Simple, Moven, BankMobile, Number26, Atom, ZenBanx and NuBank are just some of the firms testing the waters. These neobanks have digital technology at the core of their value proposition. Opportunities exist for existing organizations that can leverage the new technologies to engage an increasingly demand consumer in close to real-time, but legacy challenges are difficult to overcome.

In the white paper, Designing a Sustainable Digital BankIBM makes it clear that a great mobile app does not make a bank a ‘digital bank. Neither does closing branches. According to IBM, “A true digital bank is built on the value proposition that most products and services are delivered digitally. Its customers expect to use digital channels for their day-to-day banking activities. The digital bank’s infrastructure is optimized for real-time digital interactions and its culture embraces the rapid change of digital technologies.”

Digital Banking Models

In the IBM white paper, they divided the digital banking playing field into four banking models.

  • Model A: A digital bank brand. Legacy full-service banks are constantly trying to appeal to NextGen millennials who want a brand that is more digital and meets their unique needs. Rather than alienating existing customers, these banks establish a new brand with a unique value proposition and products designed to the younger segment. These digital banks usually leverage current infrastructure. Examples of this model are FRANK by OCBC in Singapore and LKXA of CaixaBank in Spain.
  • Model B: A digital bank channel. Unlike Model A digital banks, Model B organizations build a banking organization focused on an improved user experience. These firms usually use an existing banking organization’s back office and banking license, reselling insured products with an enhanced user interface. Examples of this model are Simple and Moven in the US.
  • Model C: A digital bank subsidiary: This model combines a differentiated digital user experience with a true end-to-end business model. Larger banks may find that existing back-office systems are too rigid and siloed to power a digital bank, while other organizations may believe the current silos and processes won’t support a digital bank model. Model C digital banks establish a completely separate organization, with more agile and modular back end systems to provide a better consumer experience.
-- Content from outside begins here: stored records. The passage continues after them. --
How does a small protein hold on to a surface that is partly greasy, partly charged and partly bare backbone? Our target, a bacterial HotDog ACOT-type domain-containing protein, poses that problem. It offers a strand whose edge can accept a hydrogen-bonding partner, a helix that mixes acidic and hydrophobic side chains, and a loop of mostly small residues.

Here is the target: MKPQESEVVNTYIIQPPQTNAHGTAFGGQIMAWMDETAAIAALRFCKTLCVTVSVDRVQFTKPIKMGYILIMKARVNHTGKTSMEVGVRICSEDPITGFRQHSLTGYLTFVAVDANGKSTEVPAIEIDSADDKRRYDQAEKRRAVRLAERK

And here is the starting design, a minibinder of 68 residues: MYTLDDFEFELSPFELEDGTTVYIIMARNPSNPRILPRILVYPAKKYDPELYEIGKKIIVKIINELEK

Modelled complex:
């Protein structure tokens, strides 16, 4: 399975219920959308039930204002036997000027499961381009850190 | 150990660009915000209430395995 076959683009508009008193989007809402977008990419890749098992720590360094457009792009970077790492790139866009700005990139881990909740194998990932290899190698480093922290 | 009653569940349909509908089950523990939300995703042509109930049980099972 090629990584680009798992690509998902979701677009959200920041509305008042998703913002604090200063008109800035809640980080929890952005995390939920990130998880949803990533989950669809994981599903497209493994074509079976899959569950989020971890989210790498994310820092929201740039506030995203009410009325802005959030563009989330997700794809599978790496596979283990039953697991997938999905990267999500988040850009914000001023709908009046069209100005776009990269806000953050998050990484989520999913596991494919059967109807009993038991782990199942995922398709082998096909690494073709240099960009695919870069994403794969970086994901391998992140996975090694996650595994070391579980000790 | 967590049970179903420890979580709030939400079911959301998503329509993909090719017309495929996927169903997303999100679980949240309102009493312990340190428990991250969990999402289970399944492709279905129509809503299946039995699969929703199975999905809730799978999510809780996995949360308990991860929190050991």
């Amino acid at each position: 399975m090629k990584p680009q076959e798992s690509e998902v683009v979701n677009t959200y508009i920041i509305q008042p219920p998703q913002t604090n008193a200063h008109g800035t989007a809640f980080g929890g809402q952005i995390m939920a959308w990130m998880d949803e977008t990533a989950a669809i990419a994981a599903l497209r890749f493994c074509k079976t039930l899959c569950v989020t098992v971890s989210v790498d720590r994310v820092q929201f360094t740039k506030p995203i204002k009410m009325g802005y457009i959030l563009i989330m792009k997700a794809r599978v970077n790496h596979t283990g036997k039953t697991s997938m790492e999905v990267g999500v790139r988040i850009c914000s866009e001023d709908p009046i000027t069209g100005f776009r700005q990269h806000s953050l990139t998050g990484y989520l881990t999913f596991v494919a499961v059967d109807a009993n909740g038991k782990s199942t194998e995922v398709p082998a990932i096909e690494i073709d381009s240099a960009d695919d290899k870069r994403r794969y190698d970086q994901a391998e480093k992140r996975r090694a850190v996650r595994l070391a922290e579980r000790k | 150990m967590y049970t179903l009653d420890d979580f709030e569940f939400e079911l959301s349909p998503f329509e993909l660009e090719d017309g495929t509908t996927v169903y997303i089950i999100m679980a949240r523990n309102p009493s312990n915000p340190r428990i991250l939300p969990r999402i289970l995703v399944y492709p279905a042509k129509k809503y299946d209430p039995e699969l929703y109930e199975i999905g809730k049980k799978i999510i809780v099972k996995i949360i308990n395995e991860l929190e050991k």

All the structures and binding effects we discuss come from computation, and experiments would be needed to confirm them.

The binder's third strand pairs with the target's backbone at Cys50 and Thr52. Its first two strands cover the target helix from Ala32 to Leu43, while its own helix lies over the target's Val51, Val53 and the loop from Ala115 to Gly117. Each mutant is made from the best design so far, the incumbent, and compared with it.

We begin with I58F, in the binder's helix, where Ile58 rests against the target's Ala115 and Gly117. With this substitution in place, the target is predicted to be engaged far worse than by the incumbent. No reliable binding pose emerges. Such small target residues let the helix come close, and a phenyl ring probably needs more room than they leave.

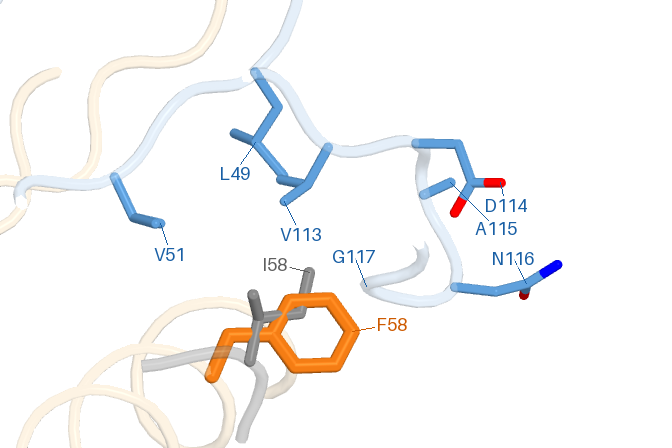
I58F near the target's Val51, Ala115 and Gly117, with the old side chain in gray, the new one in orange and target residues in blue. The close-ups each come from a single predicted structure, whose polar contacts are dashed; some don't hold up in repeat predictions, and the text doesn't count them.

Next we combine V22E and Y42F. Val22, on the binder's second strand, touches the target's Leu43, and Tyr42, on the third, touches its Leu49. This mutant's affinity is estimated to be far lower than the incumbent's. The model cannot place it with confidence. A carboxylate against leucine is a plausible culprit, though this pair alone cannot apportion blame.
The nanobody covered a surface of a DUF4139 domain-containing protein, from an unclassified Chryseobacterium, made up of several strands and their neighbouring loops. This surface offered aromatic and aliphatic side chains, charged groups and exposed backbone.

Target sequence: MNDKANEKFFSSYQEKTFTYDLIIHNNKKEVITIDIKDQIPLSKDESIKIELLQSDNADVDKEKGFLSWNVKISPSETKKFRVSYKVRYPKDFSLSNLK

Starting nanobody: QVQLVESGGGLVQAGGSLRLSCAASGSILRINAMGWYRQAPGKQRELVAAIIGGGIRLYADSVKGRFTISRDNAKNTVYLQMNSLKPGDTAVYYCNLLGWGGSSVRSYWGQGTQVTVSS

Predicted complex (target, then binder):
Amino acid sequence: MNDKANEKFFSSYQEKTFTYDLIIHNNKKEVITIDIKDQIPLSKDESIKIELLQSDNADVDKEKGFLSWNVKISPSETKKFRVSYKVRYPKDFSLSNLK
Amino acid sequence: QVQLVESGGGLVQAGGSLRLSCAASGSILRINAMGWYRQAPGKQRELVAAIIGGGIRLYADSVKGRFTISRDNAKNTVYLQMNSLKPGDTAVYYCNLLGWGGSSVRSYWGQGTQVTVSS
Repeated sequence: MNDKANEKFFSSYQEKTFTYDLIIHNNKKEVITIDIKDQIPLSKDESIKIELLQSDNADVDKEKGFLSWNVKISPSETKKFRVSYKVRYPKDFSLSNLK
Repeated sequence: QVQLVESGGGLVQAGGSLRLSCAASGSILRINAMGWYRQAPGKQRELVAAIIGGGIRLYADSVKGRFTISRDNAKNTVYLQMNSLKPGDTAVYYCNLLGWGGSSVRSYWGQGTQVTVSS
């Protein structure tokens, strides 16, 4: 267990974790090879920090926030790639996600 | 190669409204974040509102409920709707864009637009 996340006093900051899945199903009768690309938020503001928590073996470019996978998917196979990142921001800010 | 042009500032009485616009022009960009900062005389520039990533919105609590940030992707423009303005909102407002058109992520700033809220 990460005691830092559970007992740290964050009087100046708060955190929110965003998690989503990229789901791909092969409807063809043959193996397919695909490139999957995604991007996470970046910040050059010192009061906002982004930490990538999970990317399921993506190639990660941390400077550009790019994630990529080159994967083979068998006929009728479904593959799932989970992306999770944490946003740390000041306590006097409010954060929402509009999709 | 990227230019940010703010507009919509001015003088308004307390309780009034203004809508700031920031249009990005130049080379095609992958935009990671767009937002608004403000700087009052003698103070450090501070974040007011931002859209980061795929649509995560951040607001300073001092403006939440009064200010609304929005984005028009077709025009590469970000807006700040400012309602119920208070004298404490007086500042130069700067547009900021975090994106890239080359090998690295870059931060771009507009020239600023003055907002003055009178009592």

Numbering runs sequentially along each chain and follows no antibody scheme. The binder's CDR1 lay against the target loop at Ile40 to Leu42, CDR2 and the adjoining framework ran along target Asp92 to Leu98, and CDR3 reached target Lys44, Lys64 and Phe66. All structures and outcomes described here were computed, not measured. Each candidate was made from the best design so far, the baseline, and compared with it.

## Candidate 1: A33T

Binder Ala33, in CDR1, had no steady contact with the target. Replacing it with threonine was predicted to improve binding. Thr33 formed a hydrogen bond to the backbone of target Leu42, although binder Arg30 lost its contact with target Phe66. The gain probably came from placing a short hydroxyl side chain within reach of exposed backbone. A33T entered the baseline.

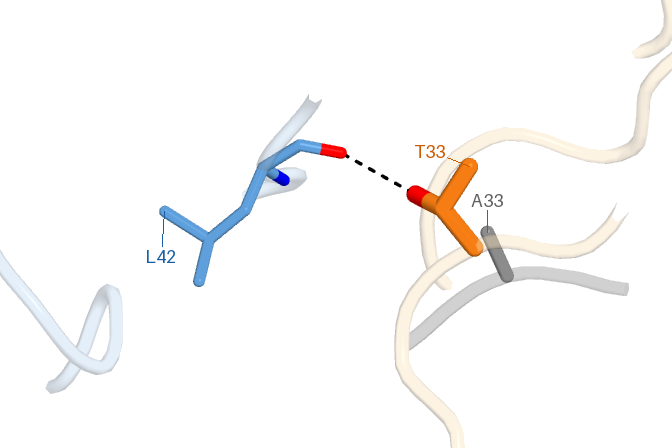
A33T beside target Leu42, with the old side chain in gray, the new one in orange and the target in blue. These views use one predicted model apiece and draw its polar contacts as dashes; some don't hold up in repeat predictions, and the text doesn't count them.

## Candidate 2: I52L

Examples of this model include Hello Bank by BNP Paribas.
  • Model D: A digital native bank. These banks build their entire value propositions around digital technologies. Digital native banking does not necessarily imply branchless banking. However, customers of these banks are expected to interact with the bank primarily through digital channels. Examples of this model are Fidor Bank of Germany and Tangerine of Canada.

Digital Banking Success Factors

A critical success factor for any of the models described is the ability to achieve economies of scale. Fintech start-ups that lack an already well-known brand and the reach of a legacy banking organization will struggle with success since new customer acquisition in an industry with a foundation of trust is very difficult.

The second most important success factor for a digital banking organization is the ability to design the right experience for target customers. According to the IBM white paper, “There is no shortage of direct banks – some started by entrepreneurs and others backed by major traditional banks – that have failed to take off due to low customer adoption.”